In particular, in the stepping motor 3, the rotor 6 is provided with a stator 5 surrounding the rotor 6.
Of the magnetic pole teeth 8,... Are laterally applied at all times, and the rotor 6 is separated from the magnetic pole teeth 8,. The distance must be kept constant. Even under such limited conditions, the shaft runout of the rotor 6 can be prevented with a simpler structure than in the case where the bearings are provided at two places. It can be a structure.

The rotor 6 is urged downward by the leaf spring 36, and the urging force of the leaf spring 36 can be used as a braking force for the rotor 6. For this reason, in the stepping motor 3, an effect of converging the overshoot and the undershoot of the rotation angle of the rotor 6 during the pulse driving can be obtained, and the rotor 6 after the driving pulse is input.
Stabilization time can be shortened. As a result, the step-out limit frequency of the drive pulse can be increased, and the stepping motor 3 having excellent frequency characteristics can be formed.

[0024]

As described above, in the present invention,
Shaking of the rotating body supported from the periphery by the first supporting means can be prevented by the second supporting means supporting the rotating body in the extending direction of the rotating shaft. For this reason, since the two parts of the shaft extending from the rotor are supported from the periphery, respectively, the rotating body is surrounded by two parts of the shaft compared to the conventional case where expensive bearings had to be provided. The number of bearings to be supported can be reduced. Thereby, the rotating body can be supported at low cost.
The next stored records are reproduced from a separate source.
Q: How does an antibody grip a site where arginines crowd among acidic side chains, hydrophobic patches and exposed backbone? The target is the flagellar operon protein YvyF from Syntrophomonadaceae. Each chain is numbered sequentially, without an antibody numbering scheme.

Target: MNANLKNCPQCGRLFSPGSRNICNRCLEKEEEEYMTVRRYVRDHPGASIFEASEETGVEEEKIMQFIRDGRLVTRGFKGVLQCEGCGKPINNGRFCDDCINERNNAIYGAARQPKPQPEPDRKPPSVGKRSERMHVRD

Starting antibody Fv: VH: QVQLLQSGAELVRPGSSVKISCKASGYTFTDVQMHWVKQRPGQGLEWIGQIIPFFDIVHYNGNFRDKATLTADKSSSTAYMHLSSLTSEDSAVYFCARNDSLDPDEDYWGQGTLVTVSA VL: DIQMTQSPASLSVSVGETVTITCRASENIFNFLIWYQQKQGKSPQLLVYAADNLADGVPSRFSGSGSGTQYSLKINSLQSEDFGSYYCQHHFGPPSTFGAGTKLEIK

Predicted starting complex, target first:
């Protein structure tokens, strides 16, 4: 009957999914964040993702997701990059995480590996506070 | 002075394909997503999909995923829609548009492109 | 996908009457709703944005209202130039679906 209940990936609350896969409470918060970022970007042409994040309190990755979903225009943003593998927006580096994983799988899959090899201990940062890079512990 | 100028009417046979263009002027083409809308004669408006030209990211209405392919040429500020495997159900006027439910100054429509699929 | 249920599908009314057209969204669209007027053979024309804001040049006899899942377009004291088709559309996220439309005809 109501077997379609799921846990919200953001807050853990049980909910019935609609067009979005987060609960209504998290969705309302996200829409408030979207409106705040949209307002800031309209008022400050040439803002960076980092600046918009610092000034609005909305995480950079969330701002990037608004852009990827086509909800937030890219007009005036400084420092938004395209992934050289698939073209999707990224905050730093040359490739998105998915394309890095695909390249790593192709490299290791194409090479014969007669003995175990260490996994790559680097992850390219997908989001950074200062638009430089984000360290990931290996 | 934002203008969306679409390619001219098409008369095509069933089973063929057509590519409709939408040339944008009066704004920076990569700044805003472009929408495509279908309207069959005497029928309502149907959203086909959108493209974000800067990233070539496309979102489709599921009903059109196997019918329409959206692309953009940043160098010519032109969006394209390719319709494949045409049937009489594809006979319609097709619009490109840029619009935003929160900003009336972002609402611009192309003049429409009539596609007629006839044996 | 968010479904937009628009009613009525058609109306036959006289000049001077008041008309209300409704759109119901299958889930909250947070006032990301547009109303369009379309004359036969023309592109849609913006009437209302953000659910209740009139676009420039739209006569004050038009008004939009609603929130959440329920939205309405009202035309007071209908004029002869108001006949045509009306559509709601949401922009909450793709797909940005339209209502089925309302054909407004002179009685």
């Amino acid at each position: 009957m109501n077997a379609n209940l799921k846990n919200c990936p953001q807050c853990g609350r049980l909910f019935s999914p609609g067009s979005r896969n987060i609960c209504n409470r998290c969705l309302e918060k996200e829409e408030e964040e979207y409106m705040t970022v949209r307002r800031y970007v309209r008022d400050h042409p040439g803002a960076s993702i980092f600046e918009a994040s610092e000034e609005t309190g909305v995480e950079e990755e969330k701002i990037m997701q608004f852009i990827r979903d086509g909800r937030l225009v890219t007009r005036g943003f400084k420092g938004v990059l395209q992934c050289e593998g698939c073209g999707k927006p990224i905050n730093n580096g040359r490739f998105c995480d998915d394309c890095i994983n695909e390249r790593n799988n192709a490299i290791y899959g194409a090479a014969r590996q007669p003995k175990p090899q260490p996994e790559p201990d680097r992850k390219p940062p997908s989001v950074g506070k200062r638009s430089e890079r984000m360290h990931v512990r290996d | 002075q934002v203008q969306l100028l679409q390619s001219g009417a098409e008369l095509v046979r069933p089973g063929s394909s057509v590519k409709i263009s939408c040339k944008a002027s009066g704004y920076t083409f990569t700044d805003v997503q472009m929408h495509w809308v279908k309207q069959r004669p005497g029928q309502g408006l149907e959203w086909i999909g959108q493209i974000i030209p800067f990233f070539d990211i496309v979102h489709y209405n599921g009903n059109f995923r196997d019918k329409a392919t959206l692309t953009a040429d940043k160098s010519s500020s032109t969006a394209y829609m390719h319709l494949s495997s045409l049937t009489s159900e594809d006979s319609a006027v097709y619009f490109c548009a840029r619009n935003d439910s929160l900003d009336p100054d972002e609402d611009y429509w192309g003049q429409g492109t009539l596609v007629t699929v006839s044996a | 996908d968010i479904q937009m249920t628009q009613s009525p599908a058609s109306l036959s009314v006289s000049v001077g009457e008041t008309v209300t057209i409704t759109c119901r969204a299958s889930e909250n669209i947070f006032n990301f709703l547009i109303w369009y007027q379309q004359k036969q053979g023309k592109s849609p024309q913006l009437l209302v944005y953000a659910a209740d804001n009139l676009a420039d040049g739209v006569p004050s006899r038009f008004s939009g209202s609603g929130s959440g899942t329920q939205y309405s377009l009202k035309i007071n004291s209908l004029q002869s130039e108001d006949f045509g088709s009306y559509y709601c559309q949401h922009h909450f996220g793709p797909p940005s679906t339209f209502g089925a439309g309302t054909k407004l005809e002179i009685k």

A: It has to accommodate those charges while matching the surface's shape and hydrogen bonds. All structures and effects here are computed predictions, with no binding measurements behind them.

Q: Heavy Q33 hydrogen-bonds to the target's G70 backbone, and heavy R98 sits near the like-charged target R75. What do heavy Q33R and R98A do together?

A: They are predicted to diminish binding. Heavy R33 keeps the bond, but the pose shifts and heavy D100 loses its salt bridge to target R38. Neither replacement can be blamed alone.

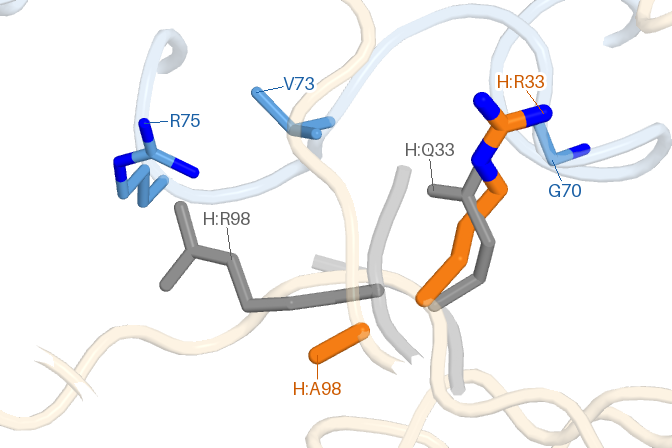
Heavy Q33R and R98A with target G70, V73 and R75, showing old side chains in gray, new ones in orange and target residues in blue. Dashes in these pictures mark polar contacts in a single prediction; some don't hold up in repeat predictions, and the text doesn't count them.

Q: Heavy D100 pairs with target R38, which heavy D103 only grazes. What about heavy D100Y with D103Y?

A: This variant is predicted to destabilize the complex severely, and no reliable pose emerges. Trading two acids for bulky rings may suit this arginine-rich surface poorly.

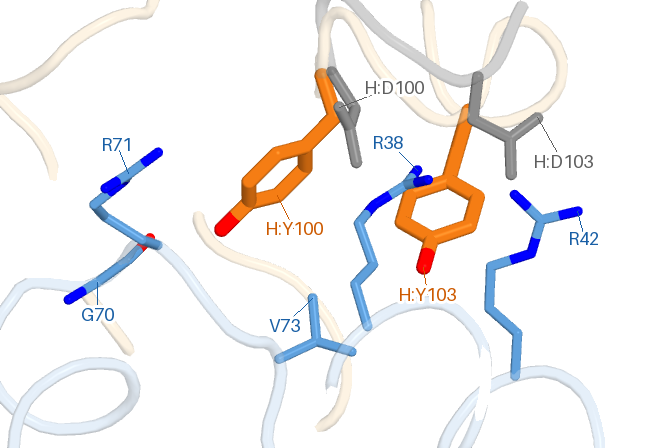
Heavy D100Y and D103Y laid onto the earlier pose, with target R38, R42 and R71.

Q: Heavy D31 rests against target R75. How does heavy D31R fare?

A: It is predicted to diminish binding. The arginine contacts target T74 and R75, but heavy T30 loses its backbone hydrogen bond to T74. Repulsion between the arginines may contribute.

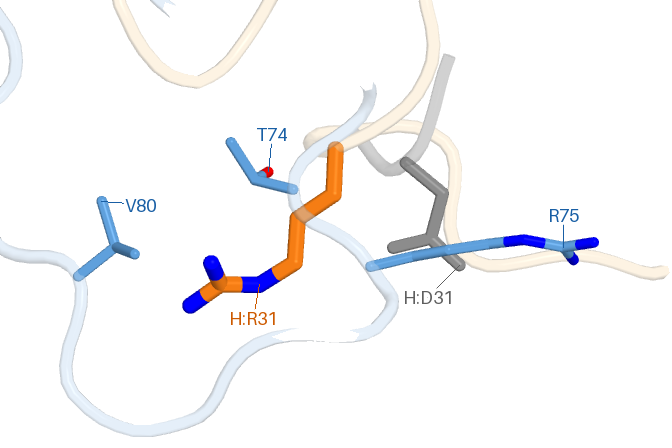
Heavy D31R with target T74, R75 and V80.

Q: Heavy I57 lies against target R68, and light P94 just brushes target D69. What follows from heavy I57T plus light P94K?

Further, the second support means is constituted by a concave portion provided on the rotating shaft of the rotating body, a sphere held in the concave portion, and a leaf spring for urging the spherical body. Regarding, the rotating body, a recess provided on the rotation axis,
Further, the rotating body can be urged with a constant urging force because the rotator can be urged by the leaf spring via the sphere held in the concave portion. Therefore, the urging force can be used as a braking force when controlling the rotation of the rotating body.
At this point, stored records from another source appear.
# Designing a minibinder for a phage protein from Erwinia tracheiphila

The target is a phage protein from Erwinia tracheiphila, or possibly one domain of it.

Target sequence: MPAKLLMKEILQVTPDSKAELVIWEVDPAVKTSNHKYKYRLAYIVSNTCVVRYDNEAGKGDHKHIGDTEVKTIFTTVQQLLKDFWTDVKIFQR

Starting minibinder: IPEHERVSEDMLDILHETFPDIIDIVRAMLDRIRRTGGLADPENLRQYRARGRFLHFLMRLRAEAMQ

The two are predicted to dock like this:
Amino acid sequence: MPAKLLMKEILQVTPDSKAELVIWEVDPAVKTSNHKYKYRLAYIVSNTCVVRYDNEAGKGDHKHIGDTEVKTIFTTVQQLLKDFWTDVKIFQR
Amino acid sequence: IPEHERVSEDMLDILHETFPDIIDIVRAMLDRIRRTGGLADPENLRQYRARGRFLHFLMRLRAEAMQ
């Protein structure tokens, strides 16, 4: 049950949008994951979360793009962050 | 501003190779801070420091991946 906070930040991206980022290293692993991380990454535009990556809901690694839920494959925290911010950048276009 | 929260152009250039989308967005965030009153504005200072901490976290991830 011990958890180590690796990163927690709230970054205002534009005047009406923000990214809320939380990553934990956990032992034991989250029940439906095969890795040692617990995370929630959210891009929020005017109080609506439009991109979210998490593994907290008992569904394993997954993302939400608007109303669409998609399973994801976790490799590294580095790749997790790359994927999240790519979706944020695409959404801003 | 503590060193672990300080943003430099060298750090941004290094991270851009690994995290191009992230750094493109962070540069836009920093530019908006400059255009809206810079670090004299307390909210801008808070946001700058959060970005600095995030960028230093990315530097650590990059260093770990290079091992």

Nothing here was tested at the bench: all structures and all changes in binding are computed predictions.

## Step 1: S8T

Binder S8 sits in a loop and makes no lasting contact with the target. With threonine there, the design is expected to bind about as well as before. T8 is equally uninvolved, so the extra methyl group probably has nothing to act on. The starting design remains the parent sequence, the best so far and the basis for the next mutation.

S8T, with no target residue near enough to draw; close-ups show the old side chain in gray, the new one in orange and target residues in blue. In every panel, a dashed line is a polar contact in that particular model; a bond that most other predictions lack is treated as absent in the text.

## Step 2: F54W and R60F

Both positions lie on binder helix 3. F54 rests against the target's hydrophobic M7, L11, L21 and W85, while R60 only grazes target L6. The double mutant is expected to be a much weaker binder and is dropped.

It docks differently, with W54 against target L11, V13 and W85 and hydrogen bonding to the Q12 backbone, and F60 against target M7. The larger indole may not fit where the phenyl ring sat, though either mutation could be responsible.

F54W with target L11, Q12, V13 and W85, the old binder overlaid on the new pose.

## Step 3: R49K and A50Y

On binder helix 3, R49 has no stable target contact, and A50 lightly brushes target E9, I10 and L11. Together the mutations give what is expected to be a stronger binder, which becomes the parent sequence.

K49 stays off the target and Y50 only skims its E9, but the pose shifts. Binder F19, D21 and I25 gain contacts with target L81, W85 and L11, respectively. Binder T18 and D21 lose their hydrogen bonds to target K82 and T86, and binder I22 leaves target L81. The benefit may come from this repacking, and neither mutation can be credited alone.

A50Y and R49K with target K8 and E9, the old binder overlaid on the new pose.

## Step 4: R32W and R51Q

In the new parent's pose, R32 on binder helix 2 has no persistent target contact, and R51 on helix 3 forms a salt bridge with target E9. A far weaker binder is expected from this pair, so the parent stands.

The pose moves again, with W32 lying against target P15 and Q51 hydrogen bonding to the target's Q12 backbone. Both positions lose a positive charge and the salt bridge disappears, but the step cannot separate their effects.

In particular, when the rotating body is a rotor constituting a rotating portion of a motor, a magnetic attraction acts on the rotor from the side, so that shaft runout is likely to occur. However, by providing the above-described configuration, the shaft run-out can be reliably prevented, so that a rotating body supporting structure suitable for supporting the rotor in the motor can be obtained.

[0027]

[Brief description of the drawings]

FIG. 1 is a sectional view showing an embodiment of the present invention.
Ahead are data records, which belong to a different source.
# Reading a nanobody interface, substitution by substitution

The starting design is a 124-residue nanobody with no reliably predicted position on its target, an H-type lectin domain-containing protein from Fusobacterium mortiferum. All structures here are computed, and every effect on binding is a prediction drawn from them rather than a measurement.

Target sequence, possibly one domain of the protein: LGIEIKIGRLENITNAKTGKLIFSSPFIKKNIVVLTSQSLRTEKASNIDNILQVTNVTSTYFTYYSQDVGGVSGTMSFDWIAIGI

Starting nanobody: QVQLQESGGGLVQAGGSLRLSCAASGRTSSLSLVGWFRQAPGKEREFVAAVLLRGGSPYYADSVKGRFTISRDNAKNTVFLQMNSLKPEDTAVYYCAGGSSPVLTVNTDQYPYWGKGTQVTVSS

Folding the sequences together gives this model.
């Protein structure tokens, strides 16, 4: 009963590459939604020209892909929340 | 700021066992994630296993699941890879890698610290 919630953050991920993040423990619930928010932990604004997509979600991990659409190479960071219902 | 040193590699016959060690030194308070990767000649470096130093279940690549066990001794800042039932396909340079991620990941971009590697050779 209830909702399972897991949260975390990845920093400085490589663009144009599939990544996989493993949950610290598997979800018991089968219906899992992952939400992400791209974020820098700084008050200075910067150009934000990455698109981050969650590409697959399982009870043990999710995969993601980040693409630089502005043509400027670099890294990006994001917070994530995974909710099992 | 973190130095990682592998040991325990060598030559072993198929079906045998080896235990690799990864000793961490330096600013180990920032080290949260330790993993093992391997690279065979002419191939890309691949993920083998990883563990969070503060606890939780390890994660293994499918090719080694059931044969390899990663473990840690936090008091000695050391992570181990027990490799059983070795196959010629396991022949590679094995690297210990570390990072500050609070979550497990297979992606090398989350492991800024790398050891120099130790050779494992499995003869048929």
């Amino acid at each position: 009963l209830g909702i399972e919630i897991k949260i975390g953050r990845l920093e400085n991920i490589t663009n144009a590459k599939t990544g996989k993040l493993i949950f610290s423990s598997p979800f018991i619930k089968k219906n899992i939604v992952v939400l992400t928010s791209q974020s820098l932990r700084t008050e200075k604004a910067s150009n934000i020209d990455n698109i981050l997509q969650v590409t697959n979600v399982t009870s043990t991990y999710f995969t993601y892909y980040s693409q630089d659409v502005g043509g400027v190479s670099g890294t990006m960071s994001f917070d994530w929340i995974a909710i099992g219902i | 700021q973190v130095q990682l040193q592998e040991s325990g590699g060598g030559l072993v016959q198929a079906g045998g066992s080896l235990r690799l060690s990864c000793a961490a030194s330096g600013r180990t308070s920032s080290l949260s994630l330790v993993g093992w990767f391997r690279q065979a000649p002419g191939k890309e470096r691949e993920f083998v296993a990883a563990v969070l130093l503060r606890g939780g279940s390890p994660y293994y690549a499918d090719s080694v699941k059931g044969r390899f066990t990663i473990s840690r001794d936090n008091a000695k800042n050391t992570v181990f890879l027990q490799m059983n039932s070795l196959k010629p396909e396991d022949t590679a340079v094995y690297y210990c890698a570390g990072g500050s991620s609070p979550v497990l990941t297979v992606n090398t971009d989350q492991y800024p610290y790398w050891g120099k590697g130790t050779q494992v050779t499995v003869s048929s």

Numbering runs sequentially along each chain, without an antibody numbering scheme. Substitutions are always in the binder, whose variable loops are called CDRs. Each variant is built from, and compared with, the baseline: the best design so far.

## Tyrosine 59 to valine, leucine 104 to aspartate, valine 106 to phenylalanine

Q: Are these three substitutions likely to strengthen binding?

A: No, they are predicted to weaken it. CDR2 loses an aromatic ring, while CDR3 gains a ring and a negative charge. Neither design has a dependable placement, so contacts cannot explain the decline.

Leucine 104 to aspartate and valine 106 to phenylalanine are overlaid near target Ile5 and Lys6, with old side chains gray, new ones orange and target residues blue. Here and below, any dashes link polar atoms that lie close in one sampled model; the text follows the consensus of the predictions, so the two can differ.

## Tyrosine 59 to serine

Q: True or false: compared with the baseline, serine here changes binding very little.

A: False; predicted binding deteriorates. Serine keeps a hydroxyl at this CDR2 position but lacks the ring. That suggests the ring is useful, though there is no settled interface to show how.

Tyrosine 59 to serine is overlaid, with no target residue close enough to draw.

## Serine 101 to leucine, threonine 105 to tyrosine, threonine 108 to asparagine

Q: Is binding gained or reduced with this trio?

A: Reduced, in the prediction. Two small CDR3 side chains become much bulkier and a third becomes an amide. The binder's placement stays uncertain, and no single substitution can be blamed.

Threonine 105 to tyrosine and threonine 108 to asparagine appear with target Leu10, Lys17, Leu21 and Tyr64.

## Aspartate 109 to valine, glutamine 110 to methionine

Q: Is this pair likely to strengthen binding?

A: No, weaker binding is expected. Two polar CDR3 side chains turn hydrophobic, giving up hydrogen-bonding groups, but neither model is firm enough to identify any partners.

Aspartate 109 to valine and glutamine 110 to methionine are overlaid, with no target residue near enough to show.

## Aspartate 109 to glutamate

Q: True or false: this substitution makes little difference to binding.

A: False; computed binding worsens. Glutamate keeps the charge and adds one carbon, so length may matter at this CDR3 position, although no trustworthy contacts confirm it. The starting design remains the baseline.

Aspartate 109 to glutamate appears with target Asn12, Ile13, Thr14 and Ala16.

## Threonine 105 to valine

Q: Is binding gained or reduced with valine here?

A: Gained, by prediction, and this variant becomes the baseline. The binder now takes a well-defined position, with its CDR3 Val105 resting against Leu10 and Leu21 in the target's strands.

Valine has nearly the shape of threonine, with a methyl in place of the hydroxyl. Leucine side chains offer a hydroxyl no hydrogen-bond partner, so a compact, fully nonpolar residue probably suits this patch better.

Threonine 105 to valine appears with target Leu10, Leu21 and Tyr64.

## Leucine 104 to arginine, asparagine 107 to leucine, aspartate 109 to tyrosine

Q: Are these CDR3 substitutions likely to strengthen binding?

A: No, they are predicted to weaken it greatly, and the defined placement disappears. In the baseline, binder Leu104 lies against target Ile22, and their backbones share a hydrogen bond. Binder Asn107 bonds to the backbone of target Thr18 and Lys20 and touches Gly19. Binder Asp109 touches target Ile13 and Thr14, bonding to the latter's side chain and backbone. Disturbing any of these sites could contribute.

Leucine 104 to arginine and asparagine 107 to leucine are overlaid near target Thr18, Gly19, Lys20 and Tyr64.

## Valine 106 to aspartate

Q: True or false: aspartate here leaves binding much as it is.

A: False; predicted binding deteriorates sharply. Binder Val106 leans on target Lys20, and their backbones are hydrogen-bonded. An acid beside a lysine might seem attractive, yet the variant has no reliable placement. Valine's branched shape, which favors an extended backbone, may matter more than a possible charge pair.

FIG. 2 is an enlarged view showing a portion A in FIG. 1;

FIG. 3 is a partial cross-sectional view of the regulating member according to the embodiment as viewed obliquely from below.

FIG. 4 is a plan view showing a leaf spring according to the embodiment.

FIG. 5 is a view shown by an arrow B in FIG. 4;

FIG. 6 is a cross-sectional view showing a control valve having a conventional rotating body support structure.

[Explanation of symbols]

 Reference Signs List 3 stepping motor 5 stator 6 rotor 11 rotating shaft 21 bearing 22 regulating member 33 concave portion 34 sphere 36 leaf spring

Claims (3)

[Claims] 1. A supporting structure for a rotating body that rotatably supports a rotating body that rotates about a rotating shaft, wherein: first supporting means for supporting the rotating body from around the rotating body; And a second support means for supporting the rotating body in an extending direction, the rotating body supporting structure comprising: 2. The method according to claim 1, wherein the second supporting means includes a recess provided on the rotation axis of the rotating body, a sphere held in the recess, and a leaf spring for urging the sphere. The support structure for a rotating body according to claim 1, wherein 3. The rotating body support structure according to claim 1, wherein said rotating body is a rotor constituting a rotating portion of a motor.